Search the data for the string "near" and copy each line in which it appears.

Records for this task |
***
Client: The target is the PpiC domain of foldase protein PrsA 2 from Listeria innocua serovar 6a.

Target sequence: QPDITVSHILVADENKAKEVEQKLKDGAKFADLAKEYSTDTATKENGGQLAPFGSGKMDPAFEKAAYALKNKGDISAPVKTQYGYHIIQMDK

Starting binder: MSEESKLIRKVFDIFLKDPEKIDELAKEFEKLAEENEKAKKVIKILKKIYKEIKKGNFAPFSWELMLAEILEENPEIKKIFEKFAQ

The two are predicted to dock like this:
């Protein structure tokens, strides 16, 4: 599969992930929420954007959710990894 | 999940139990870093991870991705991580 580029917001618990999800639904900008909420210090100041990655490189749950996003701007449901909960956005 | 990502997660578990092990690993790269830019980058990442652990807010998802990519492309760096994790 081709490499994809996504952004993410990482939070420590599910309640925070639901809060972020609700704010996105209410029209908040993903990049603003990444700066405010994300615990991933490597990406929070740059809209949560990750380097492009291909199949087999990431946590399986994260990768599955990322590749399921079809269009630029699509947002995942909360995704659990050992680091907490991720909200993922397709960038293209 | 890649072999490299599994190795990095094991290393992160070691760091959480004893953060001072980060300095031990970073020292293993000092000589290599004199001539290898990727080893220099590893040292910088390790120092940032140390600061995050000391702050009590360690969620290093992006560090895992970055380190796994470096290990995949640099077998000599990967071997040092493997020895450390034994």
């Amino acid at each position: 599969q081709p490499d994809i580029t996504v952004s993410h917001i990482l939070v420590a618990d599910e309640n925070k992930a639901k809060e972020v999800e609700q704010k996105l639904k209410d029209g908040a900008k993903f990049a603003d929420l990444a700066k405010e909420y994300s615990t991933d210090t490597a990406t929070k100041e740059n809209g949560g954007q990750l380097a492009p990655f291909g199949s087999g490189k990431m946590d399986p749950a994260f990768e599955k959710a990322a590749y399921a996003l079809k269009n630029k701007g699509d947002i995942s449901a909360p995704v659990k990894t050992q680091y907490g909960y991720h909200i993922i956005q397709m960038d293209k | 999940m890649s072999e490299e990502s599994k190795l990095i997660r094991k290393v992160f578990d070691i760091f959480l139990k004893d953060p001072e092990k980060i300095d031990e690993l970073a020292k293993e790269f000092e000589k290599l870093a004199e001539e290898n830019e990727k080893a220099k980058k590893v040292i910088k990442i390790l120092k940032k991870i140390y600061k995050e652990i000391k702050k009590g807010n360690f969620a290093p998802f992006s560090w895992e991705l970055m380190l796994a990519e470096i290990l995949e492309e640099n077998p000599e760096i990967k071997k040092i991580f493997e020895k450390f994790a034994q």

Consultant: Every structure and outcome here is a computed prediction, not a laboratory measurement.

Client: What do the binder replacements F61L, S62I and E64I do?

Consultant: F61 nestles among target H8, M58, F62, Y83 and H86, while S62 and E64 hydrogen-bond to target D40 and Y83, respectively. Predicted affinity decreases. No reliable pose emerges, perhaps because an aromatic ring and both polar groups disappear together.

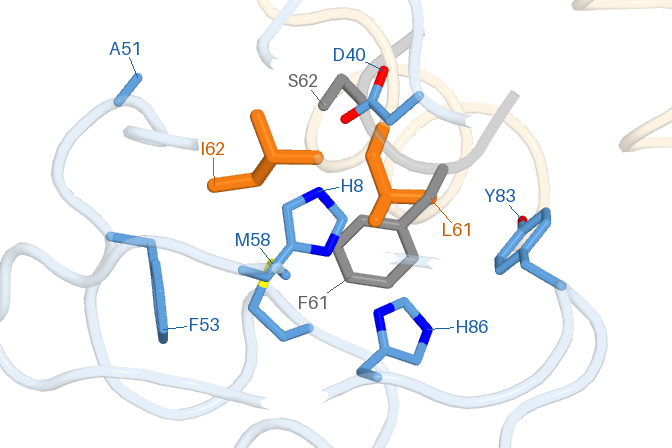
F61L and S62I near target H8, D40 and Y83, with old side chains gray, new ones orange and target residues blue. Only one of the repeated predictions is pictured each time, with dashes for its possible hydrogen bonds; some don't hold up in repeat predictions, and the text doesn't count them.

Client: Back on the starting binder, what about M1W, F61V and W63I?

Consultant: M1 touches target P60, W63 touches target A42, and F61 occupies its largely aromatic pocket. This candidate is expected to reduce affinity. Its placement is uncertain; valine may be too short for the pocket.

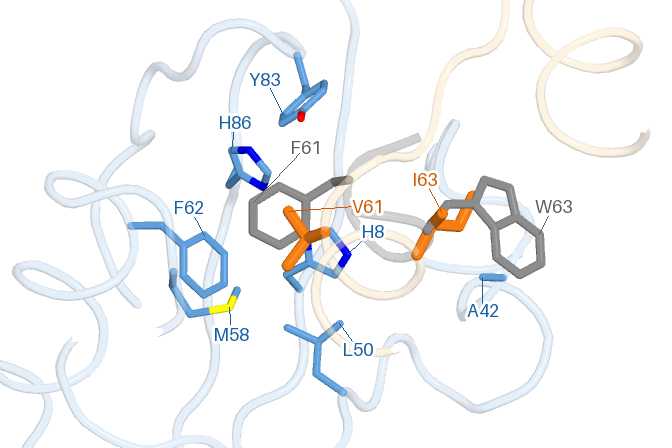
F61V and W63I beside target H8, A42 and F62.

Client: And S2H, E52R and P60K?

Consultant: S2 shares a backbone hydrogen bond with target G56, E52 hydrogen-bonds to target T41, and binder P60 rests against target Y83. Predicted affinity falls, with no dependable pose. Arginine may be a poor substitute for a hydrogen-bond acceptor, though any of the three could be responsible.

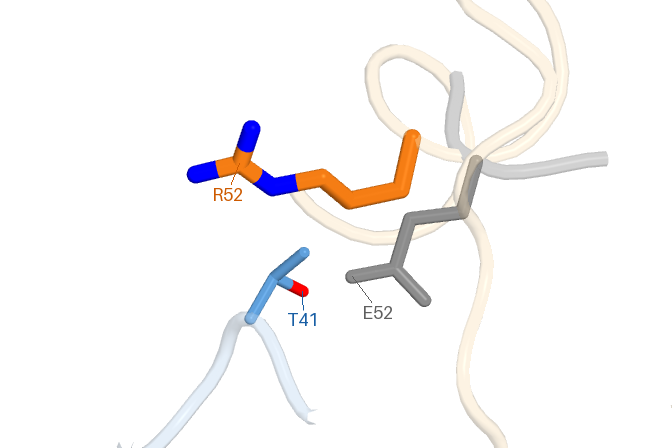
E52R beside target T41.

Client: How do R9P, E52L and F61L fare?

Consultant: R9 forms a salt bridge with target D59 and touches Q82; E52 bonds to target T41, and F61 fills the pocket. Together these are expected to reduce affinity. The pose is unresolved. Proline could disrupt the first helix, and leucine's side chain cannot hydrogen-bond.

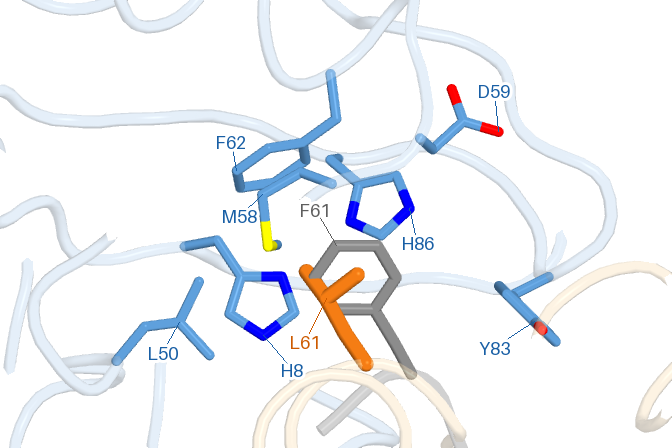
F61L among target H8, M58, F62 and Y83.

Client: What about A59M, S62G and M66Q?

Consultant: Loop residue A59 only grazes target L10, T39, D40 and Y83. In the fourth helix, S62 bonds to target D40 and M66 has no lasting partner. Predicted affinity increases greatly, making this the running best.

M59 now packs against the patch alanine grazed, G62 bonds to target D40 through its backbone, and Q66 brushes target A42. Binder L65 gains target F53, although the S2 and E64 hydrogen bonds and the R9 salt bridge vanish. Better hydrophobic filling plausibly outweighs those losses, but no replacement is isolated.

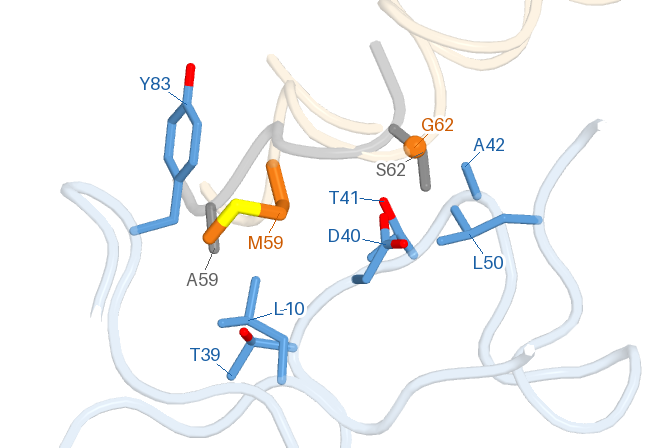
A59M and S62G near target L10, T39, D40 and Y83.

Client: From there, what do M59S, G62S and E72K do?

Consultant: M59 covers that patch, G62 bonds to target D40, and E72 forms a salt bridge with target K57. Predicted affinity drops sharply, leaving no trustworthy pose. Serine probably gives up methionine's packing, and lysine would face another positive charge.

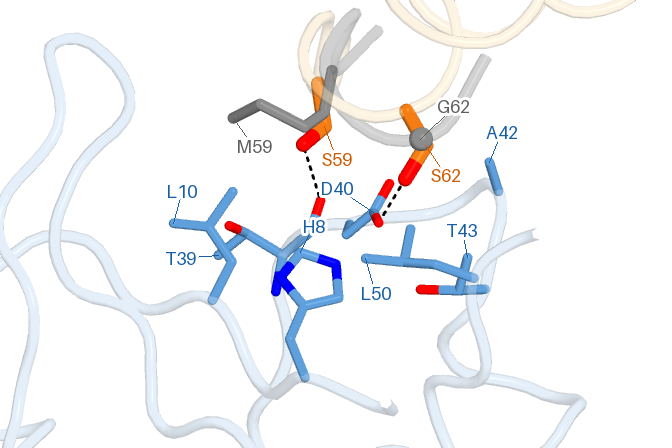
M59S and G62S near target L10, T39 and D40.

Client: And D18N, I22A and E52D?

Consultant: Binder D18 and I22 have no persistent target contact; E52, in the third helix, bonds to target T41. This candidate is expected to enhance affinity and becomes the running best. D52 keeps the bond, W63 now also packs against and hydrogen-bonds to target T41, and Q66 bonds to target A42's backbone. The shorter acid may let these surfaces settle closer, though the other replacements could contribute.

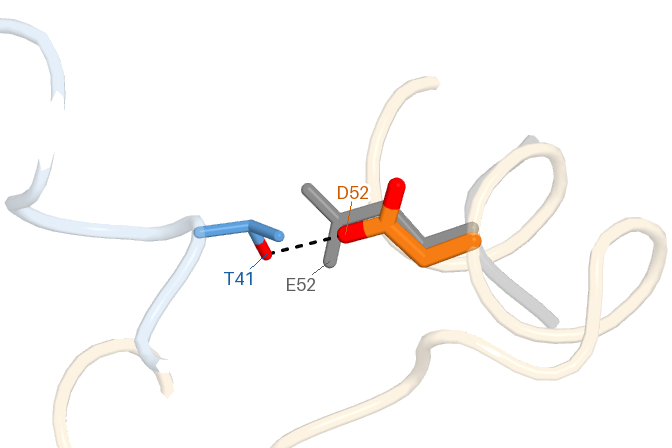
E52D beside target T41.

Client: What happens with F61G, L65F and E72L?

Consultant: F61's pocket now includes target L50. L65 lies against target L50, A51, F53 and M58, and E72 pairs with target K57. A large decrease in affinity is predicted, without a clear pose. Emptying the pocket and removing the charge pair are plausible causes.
***
Written solution |
F61L and S62I near target H8, D40 and Y83, with old side chains gray, new ones orange and target residues blue. Only one of the repeated predictions is pictured each time, with dashes for its possible hydrogen bonds; some don't hold up in repeat predictions, and the text doesn't count them.
A59M and S62G near target L10, T39, D40 and Y83.
M59S and G62S near target L10, T39 and D40.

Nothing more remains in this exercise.